As a vegan baking enthusiast I am also interested in this problem.
It looks like the kind of bread you're talking about is an enriched bread - those are the ones that typically have the ratio of ingredients you describe (a high proportion of tenderizing ingredients like sugar, butter, and eggs, as opposed to leaner doughs).
While it is true that some traditional recipes are hard to make without eggs, there are still many bread recipes that can be made by either substituting or omitting them.
In some cases it's just a matter of increasing or adding chemical leaveners and some acid in the batter (certain cake recipes, for example), in others, it just requires adding more moisture (sometimes silken tofu is used, vegan yogurt, or mashed banana).
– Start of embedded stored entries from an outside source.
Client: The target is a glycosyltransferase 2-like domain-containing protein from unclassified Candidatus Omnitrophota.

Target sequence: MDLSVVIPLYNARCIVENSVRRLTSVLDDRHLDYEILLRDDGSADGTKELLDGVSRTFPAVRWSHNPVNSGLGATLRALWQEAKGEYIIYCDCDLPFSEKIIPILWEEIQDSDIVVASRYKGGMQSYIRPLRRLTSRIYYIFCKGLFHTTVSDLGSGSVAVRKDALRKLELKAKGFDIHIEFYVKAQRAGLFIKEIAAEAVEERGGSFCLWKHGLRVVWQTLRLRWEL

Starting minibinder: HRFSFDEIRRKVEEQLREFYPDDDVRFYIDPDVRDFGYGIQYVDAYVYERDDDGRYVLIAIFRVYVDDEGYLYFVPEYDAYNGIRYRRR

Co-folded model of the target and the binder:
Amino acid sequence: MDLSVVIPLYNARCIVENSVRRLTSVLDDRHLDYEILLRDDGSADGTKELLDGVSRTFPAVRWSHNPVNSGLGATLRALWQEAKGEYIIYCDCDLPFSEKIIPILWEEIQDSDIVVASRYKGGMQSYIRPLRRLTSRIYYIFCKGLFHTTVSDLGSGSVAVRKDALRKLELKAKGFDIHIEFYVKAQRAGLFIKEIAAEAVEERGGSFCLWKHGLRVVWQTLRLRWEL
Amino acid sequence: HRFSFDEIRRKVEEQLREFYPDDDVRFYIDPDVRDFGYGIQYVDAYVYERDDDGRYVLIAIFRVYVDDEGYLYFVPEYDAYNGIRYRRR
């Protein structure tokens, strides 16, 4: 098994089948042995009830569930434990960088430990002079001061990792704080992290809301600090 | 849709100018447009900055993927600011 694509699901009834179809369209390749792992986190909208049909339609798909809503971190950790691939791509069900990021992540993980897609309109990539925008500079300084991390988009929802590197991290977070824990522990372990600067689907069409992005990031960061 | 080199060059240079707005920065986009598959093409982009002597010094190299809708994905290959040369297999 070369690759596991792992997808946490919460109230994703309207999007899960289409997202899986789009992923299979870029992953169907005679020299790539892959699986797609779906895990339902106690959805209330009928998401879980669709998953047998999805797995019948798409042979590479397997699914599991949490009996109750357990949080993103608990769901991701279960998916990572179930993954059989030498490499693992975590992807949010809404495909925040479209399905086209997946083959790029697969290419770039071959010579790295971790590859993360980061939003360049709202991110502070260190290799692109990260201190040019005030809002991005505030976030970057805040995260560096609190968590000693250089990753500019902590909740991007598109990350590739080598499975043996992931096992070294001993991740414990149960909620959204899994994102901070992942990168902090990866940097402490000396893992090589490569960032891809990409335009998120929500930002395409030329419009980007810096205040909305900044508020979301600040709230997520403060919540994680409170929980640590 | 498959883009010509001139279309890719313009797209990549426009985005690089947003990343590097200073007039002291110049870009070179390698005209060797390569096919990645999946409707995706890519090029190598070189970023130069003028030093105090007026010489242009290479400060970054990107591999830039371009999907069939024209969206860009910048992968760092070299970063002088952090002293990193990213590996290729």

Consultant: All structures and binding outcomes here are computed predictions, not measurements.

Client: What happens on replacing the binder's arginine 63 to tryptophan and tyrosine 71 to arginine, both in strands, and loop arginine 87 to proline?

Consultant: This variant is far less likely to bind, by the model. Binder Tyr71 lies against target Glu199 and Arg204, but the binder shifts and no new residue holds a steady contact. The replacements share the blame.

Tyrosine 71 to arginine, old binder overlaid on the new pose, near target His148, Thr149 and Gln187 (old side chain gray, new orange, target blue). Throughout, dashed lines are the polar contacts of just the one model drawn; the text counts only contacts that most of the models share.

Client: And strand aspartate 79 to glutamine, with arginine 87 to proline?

For binding, ground flax seeds in some water turn into a gel, and then there's aquafaba, which has emulsifying, foaming, binding, gelatinizing and thickening properties, and can be used in place of eggs and even whipped up into a meringue!
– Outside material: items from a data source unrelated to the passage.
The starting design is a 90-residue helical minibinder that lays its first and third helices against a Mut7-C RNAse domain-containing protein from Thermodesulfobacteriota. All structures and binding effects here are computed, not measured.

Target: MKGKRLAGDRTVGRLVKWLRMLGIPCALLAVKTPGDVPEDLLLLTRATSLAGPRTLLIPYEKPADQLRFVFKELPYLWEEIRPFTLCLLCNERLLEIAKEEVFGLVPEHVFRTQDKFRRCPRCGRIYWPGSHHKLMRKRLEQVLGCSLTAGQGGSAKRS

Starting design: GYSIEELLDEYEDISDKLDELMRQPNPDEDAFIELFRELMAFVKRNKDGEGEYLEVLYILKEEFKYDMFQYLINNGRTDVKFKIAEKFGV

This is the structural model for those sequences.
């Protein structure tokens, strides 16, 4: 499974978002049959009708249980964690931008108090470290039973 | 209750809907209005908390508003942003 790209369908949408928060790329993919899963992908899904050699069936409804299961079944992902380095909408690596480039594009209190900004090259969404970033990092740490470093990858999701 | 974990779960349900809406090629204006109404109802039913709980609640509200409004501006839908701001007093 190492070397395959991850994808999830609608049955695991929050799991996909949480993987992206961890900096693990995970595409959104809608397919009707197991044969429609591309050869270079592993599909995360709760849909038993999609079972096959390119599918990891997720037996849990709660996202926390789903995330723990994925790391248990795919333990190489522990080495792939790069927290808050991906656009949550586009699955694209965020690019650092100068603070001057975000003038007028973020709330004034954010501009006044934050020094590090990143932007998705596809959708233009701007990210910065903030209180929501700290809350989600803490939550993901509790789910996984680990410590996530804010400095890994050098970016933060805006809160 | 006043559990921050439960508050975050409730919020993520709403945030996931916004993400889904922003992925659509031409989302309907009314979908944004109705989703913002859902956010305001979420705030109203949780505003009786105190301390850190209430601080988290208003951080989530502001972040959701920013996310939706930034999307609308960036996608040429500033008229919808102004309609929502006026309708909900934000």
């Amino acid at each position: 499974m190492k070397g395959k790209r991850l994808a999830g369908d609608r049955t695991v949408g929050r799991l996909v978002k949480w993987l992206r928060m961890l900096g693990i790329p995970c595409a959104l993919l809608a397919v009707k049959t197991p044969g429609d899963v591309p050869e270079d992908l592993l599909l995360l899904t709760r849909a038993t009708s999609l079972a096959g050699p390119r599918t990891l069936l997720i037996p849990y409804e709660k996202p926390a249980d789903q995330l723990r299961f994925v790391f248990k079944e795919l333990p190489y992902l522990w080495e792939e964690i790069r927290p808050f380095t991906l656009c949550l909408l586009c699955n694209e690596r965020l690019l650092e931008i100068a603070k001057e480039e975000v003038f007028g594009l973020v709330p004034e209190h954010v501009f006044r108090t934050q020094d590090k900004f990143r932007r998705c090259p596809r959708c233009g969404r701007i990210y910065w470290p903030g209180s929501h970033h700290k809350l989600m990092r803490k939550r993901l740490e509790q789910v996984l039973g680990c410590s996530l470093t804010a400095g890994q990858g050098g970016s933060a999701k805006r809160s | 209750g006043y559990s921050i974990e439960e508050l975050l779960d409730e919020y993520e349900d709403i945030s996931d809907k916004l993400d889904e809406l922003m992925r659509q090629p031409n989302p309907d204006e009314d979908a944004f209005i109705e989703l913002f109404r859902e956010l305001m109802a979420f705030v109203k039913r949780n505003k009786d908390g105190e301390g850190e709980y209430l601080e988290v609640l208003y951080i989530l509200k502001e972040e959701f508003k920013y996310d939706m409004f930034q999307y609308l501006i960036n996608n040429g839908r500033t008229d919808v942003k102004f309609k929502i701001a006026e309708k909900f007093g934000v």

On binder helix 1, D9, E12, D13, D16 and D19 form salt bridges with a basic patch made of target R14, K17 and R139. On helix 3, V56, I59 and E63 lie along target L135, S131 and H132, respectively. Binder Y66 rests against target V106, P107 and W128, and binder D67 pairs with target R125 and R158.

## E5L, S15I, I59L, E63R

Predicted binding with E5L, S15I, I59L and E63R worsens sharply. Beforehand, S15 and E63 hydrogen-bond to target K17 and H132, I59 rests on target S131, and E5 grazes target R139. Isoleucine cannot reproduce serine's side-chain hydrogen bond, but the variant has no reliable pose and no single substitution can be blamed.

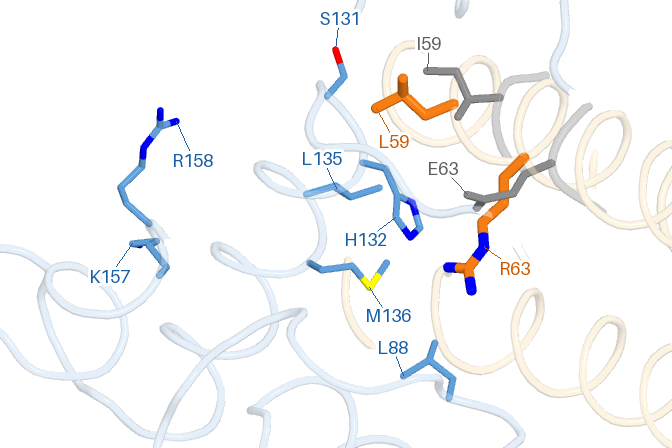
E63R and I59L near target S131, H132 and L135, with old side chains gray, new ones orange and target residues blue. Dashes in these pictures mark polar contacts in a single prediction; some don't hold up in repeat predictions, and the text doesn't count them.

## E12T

In enriched breads, I think you'll stand a good chance with substitutions since eggs don't play such a critical role in terms of leavening or binding. The eggs are probably there to add richness, flavour, and as already suggested, to create a fine soft crumb.
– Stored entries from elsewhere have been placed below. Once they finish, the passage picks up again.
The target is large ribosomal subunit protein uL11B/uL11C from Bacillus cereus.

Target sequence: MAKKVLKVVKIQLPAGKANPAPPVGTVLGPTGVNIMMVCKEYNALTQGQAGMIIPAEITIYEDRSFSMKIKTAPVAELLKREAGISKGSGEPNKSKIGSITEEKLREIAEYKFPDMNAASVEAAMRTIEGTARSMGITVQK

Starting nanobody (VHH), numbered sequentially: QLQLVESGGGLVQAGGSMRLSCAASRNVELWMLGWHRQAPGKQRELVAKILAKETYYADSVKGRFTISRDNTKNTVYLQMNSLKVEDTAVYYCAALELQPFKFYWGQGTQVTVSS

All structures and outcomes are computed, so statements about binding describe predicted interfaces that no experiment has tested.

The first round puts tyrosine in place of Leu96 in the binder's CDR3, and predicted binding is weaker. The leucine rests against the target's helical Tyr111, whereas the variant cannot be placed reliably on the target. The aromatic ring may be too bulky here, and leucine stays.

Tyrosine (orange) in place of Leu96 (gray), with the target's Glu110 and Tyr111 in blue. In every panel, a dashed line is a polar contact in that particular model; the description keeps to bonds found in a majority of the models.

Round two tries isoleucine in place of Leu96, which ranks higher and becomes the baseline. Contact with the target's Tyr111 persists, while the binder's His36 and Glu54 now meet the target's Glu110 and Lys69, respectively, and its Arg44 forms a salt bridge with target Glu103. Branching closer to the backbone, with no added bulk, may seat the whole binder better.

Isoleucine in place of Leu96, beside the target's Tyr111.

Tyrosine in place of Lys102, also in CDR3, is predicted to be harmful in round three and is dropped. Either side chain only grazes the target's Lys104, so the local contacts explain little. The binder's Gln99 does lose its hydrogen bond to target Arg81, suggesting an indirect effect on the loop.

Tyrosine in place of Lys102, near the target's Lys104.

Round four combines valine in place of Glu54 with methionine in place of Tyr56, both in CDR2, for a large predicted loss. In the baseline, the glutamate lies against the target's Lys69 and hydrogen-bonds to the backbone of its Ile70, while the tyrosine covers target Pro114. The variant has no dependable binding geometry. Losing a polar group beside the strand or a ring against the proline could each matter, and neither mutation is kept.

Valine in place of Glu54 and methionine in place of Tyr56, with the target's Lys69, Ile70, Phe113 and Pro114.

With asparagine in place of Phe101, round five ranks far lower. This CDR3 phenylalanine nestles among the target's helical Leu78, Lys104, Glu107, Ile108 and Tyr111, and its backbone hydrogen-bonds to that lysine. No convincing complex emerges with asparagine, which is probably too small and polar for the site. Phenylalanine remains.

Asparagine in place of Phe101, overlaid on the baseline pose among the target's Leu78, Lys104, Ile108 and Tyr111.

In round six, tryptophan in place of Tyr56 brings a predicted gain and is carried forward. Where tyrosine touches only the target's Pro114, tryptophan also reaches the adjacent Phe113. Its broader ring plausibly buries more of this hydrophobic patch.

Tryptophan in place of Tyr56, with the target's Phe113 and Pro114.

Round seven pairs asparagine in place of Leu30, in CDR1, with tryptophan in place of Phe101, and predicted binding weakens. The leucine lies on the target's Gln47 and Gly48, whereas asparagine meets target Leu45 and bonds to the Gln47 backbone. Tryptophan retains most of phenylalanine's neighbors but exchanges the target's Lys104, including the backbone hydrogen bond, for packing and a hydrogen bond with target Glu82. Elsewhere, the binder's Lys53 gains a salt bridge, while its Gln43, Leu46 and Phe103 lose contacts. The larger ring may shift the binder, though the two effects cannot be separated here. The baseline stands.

Assuming this is the case, I have several suggestions (which I'm currently in the process of testing out myself!):
- adding potato starch or cooked potato which will make them more airy and fluffy (potatoes soak up more moisture than wheat flour, this is why some recipes use bread flour instead of AP for enriched dough, because you can use more tenderizing or liquid ingredients becausue bread flour absorbs more moisture. I've seen potato used in cinnamon roll and donut recipes too). Another reason is that potato contains starch but no gluten, and gluten can make baked goods tough.
- Using 'tangzhong' method: cooking some of the flour and water ingredients on the stove top till it almost looks like pudding. Doing so can result in a very moist, feathery, airy crumb. ATK has a good article on this.
Those are the two that come to the top of my head. What I have done in the past is either just left the 'egg' element out of the enriched dough completely, or compensated by adding a little more fat or liquid.